Every line with the string "binder" must be copied from the entries below.

▸ Material for the task:
----------------------------------------

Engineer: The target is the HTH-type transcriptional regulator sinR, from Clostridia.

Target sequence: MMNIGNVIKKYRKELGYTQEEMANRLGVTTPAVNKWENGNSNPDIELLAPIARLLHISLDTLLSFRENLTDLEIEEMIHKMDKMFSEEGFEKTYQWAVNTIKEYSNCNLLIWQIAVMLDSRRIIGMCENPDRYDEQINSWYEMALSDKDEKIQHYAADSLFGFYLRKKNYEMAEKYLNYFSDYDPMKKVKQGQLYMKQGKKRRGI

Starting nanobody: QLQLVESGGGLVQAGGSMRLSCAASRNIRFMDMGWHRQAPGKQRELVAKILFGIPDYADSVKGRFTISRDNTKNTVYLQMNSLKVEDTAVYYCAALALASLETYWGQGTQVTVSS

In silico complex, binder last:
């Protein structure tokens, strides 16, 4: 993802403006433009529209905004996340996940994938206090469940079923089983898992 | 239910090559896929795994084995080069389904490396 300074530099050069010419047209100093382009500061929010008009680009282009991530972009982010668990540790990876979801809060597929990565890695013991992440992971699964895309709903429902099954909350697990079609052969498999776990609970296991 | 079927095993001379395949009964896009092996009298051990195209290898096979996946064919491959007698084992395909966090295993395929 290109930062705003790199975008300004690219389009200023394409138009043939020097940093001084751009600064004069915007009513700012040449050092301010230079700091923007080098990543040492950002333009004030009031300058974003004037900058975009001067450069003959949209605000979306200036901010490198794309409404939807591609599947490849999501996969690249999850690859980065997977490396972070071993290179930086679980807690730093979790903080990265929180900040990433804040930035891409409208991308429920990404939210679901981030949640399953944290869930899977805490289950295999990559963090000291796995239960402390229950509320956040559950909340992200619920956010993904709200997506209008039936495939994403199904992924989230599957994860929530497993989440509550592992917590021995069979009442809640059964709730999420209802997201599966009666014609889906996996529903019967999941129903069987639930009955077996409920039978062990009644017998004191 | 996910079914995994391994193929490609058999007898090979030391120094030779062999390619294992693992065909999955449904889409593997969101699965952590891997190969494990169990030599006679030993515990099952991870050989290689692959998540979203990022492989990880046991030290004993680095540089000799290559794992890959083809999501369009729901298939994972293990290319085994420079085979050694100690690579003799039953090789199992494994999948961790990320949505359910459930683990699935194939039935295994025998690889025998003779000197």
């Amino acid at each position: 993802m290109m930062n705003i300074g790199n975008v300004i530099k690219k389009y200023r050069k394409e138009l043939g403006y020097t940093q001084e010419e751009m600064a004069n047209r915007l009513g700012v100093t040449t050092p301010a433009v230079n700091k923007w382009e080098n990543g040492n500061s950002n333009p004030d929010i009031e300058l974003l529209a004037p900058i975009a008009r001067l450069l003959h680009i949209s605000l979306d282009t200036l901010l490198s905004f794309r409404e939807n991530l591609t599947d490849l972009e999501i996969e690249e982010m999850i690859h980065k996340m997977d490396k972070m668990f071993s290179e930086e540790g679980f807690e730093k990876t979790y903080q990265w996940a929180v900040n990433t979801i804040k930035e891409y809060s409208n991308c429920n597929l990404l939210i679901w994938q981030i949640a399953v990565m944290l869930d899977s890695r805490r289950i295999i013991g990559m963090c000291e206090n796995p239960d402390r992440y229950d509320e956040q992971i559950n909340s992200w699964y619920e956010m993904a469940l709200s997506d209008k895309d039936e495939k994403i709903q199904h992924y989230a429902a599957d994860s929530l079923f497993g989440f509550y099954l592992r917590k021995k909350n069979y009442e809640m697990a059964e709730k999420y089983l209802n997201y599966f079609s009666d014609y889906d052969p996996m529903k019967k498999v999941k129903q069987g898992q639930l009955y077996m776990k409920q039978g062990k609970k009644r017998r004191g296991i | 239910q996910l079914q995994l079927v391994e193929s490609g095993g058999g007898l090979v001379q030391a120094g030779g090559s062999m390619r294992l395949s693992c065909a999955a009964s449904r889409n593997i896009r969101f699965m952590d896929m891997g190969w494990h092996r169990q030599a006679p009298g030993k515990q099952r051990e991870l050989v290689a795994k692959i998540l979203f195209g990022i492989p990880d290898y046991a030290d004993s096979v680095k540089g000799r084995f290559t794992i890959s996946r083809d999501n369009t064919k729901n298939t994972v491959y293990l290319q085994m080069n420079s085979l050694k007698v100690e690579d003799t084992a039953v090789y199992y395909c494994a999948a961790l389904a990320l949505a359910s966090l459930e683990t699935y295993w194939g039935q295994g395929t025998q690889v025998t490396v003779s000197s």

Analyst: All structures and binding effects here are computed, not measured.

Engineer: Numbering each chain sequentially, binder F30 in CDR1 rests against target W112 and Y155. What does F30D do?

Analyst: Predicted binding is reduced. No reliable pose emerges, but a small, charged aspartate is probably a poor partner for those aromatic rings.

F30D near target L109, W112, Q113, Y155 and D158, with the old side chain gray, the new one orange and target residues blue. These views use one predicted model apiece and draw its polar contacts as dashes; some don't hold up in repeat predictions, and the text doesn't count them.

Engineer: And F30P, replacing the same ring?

----------------------------------------

▸ Solved problem:
In silico complex, binder last:
Engineer: Numbering each chain sequentially, binder F30 in CDR1 rests against target W112 and Y155. What does F30D do?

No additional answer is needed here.